Exposure-response analyses of naldemedine in Phase 2b (naldemedine 0.1, 0.2, and 0.4 mg) and Phase 3 studies (naldemedine 0.2 mg) suggest the probability of TEAE would increase as AUC increases [22, 23]. The results of these drug-drug interaction studies and exposure-response analyses are consistent with guidance provided in the naldemedine prescribing information [11, 12]. Specifically, clinicians should monitor patients treated with or using P-gp inhibitors (e.g. cyclosporine), strong CYP3A inhibitors (e.g. itraconazole, grapefruit juice, ketoconazole, ritonavir, indinavir, saquinavir, telithromycin, and clarithromycin), or moderate CYP3A inhibitors (e.g. fluconazole) for AEs because these drugs increase naldemedine concentrations. Concomitant use of naldemedine with strong CYP3A inducers (e.g. rifampin, St. John’s wort, carbamazepine, phenobarbital, and phenytoin) should be avoided because these drugs decrease naldemedine concentrations [11, 12].

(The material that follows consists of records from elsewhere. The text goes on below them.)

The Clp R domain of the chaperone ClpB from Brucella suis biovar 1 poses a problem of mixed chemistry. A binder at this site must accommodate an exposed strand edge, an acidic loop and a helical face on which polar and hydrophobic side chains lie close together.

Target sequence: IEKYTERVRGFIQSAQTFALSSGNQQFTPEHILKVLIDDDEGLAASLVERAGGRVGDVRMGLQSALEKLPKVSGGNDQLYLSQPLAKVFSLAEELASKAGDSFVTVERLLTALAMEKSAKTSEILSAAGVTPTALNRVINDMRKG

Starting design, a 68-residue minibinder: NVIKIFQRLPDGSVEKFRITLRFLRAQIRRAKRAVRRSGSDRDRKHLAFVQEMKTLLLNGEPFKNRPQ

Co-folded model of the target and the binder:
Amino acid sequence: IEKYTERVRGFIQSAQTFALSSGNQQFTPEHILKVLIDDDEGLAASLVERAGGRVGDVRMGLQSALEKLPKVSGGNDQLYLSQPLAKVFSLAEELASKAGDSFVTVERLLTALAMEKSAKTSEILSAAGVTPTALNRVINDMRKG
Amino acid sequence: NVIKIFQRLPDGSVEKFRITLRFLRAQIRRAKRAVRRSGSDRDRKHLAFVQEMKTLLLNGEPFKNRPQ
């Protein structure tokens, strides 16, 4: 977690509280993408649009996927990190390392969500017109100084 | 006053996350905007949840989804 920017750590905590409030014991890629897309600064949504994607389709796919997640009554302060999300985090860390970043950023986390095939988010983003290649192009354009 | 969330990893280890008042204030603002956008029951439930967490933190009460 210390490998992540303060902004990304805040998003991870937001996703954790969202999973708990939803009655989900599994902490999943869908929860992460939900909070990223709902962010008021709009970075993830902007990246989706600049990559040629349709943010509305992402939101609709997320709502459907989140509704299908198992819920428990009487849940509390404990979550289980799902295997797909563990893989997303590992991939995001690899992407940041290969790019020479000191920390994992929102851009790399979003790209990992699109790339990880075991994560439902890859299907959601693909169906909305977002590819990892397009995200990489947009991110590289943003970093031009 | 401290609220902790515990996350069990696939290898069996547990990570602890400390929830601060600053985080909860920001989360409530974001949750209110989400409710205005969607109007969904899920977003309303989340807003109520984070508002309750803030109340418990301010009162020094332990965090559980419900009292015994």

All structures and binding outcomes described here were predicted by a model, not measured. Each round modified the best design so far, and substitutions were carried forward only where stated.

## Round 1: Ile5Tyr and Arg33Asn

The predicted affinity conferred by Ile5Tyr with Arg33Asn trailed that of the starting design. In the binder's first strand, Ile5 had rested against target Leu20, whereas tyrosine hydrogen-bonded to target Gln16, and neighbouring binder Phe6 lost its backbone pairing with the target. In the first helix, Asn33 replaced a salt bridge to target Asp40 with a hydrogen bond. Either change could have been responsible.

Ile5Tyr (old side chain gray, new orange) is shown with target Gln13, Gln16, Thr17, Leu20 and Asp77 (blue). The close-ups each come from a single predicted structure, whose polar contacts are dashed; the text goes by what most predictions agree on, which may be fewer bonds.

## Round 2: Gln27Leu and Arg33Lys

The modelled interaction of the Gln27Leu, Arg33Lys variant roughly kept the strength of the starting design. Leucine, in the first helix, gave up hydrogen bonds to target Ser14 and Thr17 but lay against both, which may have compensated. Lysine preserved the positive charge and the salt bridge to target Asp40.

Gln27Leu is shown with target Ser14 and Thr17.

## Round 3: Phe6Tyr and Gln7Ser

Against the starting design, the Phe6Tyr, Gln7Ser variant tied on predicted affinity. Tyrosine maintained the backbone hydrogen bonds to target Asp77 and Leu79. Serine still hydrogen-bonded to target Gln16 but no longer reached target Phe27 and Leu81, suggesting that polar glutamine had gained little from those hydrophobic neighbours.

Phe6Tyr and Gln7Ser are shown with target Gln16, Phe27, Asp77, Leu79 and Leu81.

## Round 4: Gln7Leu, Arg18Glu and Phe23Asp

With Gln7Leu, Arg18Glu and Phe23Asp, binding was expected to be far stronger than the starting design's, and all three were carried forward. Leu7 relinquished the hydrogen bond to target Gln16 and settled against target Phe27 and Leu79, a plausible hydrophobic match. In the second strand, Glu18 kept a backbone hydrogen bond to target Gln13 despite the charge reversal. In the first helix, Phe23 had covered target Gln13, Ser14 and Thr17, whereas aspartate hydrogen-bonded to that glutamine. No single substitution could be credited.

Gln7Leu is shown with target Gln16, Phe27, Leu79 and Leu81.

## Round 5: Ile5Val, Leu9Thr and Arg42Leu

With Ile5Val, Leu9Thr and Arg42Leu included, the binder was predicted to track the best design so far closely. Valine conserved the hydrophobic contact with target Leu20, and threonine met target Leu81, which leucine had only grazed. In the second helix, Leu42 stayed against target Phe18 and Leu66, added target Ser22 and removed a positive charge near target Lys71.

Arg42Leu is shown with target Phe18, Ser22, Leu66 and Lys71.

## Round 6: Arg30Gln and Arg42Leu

A limitation of these Phase 1 studies was the small sample size (14 subjects in each drug-drug interaction evaluation). In addition, in the cyclosporine drug-drug interaction study, the dose of naldemedine studied (0.4 mg) was twice the recommended dose of naldemedine for the treatment of OIC [11]. Using a higher naldemedine dose than that prescribed in clinical practice may have affected the magnitude of the observed pharmacokinetic effects of coadministration with cyclosporine.

4.1 Conclusions

Results of these studies showed that coadministration of a P-gp inhibitor, CYP3A inhibitors, and a CYP3A inducer had notable effects on the pharmacokinetics of naldemedine. The P-gp inhibitor cyclosporine increased naldemedine AUC0–inf by 1.78-fold. The strong CYP3A inhibitor (and P-gp inhibitor) itraconazole increased naldemedine AUC0–inf by 2.91-fold, and the moderate CYP3A inhibitor fluconazole increased naldemedine AUC0–inf by 1.90-fold. The strong CYP3A inducer rifampin decreased naldemedine AUC by 83%. However, coadministration of these drugs with naldemedine was not associated with any new safety signals. Single doses of naldemedine were generally safe and well tolerated in healthy subjects when naldemedine was administered alone or in combination with cyclosporine, itraconazole, fluconazole, or rifampin.